Content starts
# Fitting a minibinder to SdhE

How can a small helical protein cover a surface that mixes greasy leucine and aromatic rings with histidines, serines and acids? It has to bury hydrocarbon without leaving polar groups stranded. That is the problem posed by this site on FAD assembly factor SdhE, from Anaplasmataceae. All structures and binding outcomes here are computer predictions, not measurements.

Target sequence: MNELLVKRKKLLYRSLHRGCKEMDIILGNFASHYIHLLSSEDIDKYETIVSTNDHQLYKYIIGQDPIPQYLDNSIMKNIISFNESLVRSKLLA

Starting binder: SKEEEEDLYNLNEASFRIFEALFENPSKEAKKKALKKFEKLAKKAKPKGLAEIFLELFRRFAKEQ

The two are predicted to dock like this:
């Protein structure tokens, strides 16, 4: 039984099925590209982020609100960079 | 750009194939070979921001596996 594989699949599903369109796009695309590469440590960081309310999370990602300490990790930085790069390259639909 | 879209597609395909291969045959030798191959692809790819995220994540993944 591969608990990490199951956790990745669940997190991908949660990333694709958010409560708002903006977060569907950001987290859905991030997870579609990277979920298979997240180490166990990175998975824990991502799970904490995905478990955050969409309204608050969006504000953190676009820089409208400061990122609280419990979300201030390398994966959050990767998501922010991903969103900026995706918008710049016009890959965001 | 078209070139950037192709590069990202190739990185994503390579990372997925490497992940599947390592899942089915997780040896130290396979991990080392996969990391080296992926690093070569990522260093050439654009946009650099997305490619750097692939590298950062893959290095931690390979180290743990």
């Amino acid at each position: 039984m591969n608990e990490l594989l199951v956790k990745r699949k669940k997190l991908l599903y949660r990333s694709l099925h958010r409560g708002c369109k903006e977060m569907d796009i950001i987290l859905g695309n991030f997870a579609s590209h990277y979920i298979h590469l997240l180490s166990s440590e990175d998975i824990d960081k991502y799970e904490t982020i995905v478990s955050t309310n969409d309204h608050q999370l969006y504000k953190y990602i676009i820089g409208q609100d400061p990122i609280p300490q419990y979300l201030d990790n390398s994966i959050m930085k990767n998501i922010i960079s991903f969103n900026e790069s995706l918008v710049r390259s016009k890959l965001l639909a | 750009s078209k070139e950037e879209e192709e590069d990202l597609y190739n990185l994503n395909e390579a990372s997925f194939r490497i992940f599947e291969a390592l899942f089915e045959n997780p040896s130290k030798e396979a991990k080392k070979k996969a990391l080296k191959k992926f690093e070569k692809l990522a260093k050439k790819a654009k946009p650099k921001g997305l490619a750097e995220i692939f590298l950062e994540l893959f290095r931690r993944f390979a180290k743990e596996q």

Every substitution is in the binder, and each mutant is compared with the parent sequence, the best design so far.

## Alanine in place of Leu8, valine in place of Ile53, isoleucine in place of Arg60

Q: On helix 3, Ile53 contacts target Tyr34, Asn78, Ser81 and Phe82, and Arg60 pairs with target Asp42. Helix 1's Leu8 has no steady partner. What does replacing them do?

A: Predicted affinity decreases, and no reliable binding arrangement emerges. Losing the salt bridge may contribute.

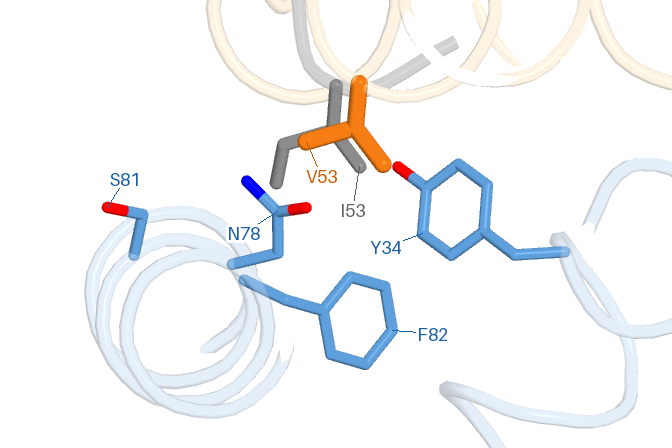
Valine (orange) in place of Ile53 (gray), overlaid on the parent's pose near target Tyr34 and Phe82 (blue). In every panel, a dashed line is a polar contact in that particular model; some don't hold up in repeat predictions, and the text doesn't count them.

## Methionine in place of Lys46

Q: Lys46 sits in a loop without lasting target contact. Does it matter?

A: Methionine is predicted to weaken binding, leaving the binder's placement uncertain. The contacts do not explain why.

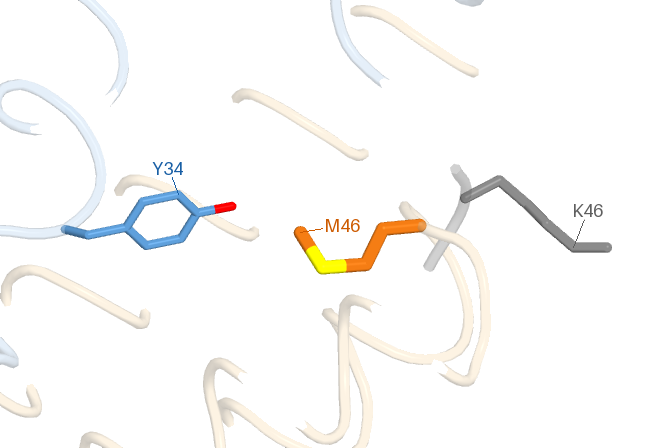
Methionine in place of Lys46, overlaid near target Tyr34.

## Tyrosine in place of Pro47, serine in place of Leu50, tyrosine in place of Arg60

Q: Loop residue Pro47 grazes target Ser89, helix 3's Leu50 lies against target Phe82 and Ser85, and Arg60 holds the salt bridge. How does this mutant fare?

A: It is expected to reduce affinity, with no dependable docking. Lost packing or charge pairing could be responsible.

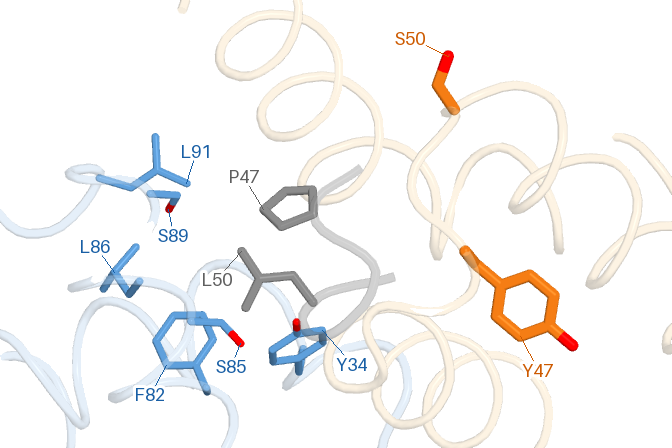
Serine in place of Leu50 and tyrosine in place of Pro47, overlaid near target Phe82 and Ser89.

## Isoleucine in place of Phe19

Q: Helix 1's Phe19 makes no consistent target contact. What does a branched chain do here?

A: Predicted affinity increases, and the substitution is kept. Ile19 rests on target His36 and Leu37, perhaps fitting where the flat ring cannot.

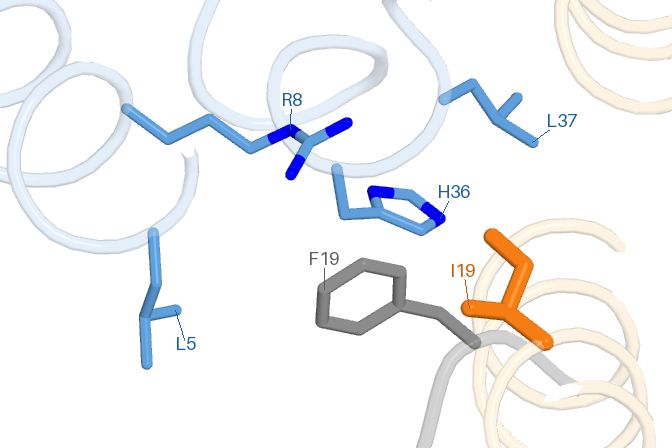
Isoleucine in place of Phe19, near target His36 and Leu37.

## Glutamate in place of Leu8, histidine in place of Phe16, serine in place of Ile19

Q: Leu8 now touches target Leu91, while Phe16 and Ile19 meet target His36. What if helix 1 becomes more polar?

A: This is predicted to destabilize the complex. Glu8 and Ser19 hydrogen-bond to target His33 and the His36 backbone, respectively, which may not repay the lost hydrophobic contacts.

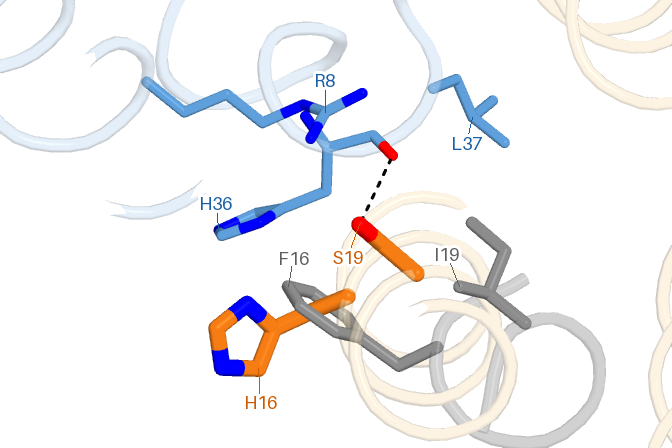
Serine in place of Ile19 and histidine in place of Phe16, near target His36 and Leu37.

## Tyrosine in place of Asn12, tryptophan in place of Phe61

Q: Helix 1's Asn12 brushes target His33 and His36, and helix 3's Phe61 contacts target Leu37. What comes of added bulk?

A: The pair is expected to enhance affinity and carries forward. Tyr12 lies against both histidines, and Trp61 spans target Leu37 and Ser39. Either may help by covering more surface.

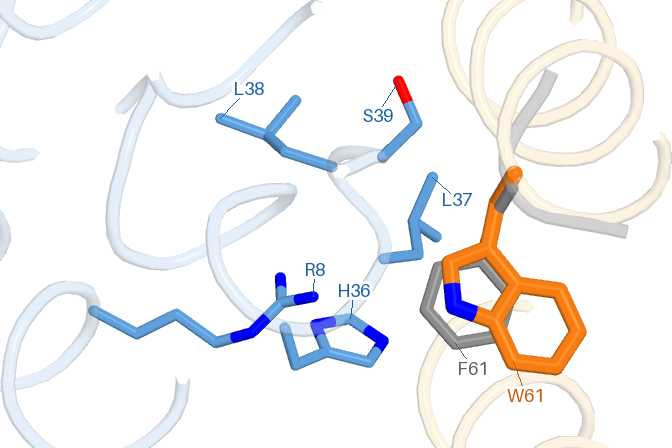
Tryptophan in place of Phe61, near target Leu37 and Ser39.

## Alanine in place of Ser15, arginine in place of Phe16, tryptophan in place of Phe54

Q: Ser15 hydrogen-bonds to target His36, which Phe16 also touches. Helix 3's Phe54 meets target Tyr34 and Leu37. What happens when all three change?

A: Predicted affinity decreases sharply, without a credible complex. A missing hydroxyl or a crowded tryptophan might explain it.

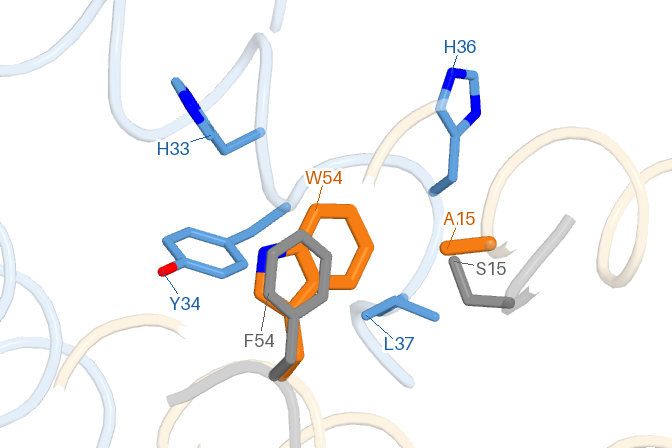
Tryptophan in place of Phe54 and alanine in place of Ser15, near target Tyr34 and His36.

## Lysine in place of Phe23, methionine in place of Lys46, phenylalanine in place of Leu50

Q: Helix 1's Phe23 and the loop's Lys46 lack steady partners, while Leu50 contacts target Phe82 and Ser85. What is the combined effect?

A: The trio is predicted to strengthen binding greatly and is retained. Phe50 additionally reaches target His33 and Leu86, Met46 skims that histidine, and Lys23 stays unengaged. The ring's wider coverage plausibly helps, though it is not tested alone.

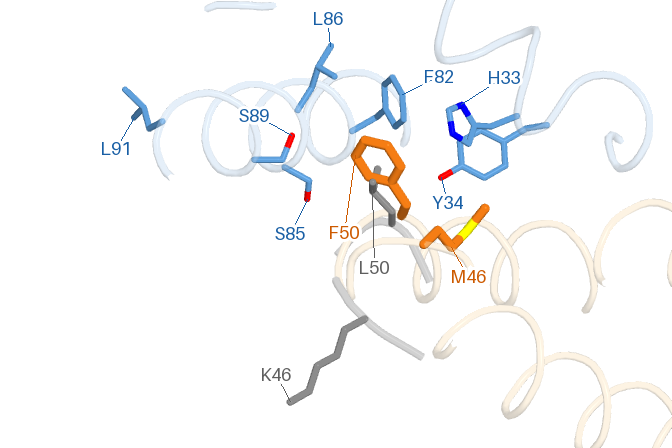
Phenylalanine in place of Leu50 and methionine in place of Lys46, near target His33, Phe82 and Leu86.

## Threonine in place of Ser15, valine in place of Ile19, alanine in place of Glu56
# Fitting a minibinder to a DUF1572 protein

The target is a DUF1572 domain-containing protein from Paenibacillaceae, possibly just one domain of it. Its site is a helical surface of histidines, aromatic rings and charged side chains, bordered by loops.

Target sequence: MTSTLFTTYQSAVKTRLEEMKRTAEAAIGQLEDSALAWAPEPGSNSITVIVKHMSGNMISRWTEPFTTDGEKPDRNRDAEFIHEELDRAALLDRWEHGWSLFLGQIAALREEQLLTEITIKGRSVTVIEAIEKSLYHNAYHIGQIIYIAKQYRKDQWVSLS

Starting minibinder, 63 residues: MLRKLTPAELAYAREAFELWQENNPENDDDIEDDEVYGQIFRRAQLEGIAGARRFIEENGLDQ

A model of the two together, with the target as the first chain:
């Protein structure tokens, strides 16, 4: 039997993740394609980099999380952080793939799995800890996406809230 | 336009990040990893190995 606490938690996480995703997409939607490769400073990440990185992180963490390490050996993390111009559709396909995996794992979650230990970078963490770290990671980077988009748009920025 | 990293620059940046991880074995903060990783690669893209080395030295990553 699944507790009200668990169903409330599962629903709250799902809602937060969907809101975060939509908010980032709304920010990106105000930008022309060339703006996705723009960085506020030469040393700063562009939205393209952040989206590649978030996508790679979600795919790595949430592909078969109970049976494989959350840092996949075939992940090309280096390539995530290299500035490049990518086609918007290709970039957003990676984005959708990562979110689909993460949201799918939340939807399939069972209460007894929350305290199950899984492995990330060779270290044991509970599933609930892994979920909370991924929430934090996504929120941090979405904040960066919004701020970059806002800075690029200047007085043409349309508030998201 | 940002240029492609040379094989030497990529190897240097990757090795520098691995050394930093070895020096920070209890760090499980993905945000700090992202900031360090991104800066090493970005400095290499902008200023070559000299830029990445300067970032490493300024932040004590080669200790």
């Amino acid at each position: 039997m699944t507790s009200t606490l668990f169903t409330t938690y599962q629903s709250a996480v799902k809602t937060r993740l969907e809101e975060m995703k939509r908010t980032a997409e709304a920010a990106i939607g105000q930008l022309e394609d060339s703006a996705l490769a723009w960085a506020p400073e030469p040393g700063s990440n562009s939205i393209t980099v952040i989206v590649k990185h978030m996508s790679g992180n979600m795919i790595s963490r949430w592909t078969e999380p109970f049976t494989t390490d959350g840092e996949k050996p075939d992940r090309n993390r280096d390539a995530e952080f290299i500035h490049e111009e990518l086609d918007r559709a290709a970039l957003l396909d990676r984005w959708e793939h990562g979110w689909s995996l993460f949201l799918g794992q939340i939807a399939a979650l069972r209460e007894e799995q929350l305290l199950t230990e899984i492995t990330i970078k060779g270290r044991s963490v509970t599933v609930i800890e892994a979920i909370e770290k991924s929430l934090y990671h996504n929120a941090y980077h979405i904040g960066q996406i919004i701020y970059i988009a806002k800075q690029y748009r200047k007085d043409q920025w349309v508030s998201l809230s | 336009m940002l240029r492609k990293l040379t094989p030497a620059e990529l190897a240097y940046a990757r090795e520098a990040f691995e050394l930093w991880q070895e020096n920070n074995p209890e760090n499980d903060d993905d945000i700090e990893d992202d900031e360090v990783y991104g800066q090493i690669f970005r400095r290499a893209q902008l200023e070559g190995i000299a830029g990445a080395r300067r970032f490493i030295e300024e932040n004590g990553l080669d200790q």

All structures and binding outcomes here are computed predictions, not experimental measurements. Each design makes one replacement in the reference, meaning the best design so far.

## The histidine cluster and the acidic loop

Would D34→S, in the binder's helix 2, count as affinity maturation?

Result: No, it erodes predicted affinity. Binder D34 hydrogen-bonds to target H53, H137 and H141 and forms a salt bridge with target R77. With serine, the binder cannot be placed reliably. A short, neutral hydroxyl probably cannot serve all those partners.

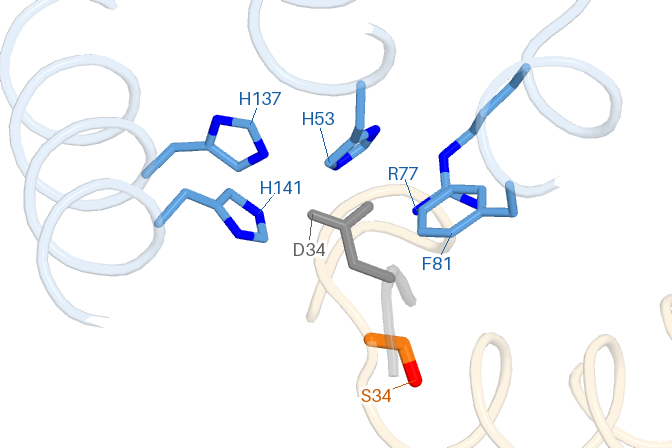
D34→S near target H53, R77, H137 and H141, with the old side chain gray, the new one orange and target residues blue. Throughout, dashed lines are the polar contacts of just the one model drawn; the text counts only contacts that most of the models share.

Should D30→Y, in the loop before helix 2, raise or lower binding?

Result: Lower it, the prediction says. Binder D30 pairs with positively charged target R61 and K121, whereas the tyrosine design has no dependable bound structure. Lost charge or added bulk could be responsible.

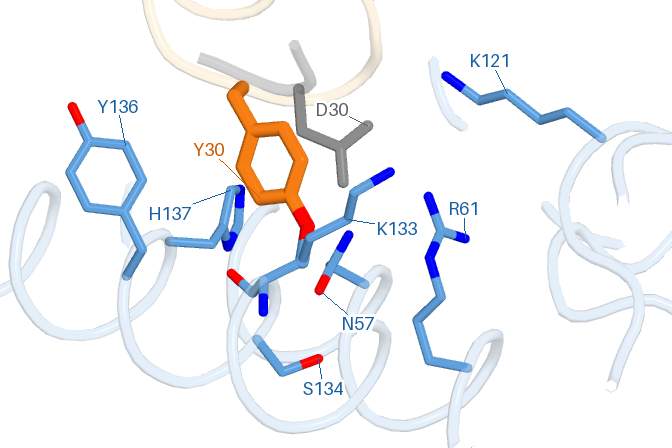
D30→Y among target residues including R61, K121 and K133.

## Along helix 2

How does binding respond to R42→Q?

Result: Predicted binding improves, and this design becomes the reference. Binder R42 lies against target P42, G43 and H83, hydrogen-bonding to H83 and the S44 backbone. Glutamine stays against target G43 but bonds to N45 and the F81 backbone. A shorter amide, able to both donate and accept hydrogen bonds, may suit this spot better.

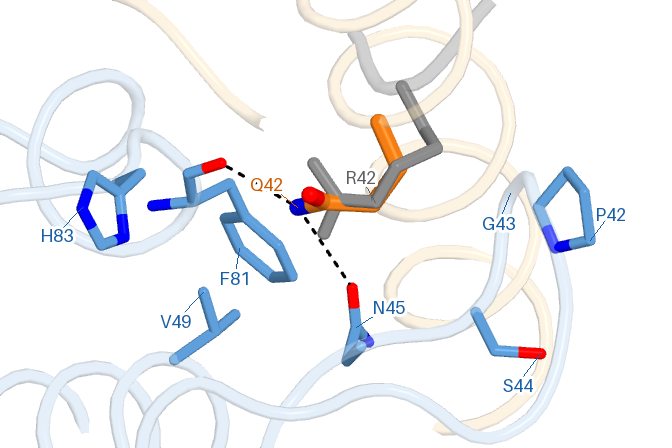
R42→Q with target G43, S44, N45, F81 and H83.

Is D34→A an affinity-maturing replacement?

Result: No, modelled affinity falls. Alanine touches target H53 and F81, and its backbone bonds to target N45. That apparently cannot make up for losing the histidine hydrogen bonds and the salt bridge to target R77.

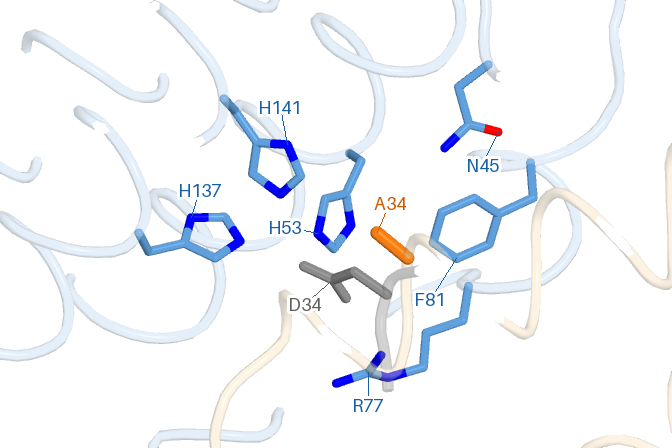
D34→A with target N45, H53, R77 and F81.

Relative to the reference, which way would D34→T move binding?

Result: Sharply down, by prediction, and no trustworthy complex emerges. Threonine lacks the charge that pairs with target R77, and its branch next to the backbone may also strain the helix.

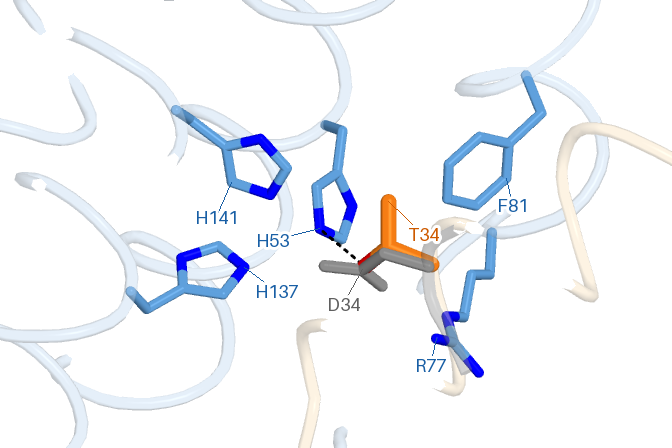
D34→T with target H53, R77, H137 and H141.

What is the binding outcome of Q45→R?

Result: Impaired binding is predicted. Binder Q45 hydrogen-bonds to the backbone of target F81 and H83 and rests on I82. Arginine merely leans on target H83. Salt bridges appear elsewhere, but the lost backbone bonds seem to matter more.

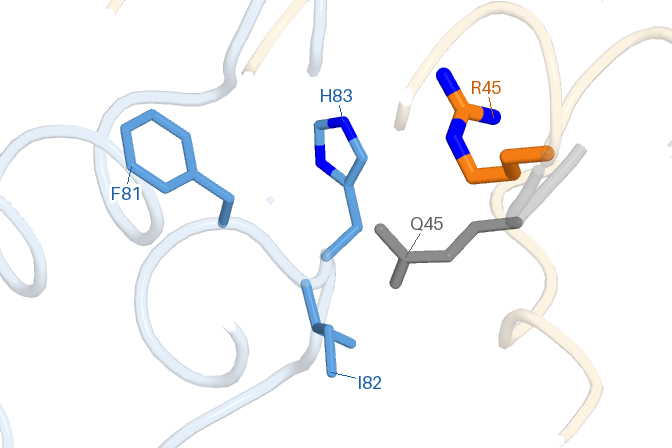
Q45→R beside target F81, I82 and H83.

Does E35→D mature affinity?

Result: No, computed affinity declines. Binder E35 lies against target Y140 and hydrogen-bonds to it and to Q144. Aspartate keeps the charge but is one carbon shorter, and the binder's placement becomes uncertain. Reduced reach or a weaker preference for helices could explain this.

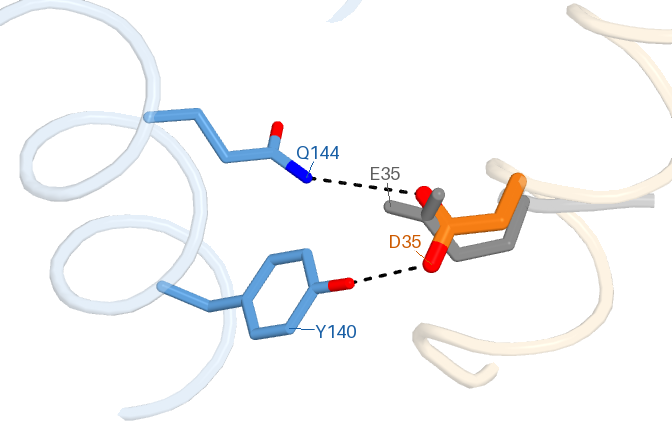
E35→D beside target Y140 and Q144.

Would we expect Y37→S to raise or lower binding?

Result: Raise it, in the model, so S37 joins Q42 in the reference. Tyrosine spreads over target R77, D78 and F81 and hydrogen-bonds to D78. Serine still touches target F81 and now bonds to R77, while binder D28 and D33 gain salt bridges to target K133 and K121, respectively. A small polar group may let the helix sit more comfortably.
Content ends
ASSIGNMENT:
To complete this exercise, transcribe exactly the lines above from the one that holds "A: Predicted affinity increases, and" through the one that holds "Serine in place of Ile19 and". Pictures stay out.

WRITTEN RESPONSE:
A: Predicted affinity increases, and the substitution is kept. Ile19 rests on target His36 and Leu37, perhaps fitting where the flat ring cannot.

Isoleucine in place of Phe19, near target His36 and Leu37.

## Glutamate in place of Leu8, histidine in place of Phe16, serine in place of Ile19

Q: Leu8 now touches target Leu91, while Phe16 and Ile19 meet target His36. What if helix 1 becomes more polar?

A: This is predicted to destabilize the complex. Glu8 and Ser19 hydrogen-bond to target His33 and the His36 backbone, respectively, which may not repay the lost hydrophobic contacts.

Serine in place of Ile19 and histidine in place of Phe16, near target His36 and Leu37.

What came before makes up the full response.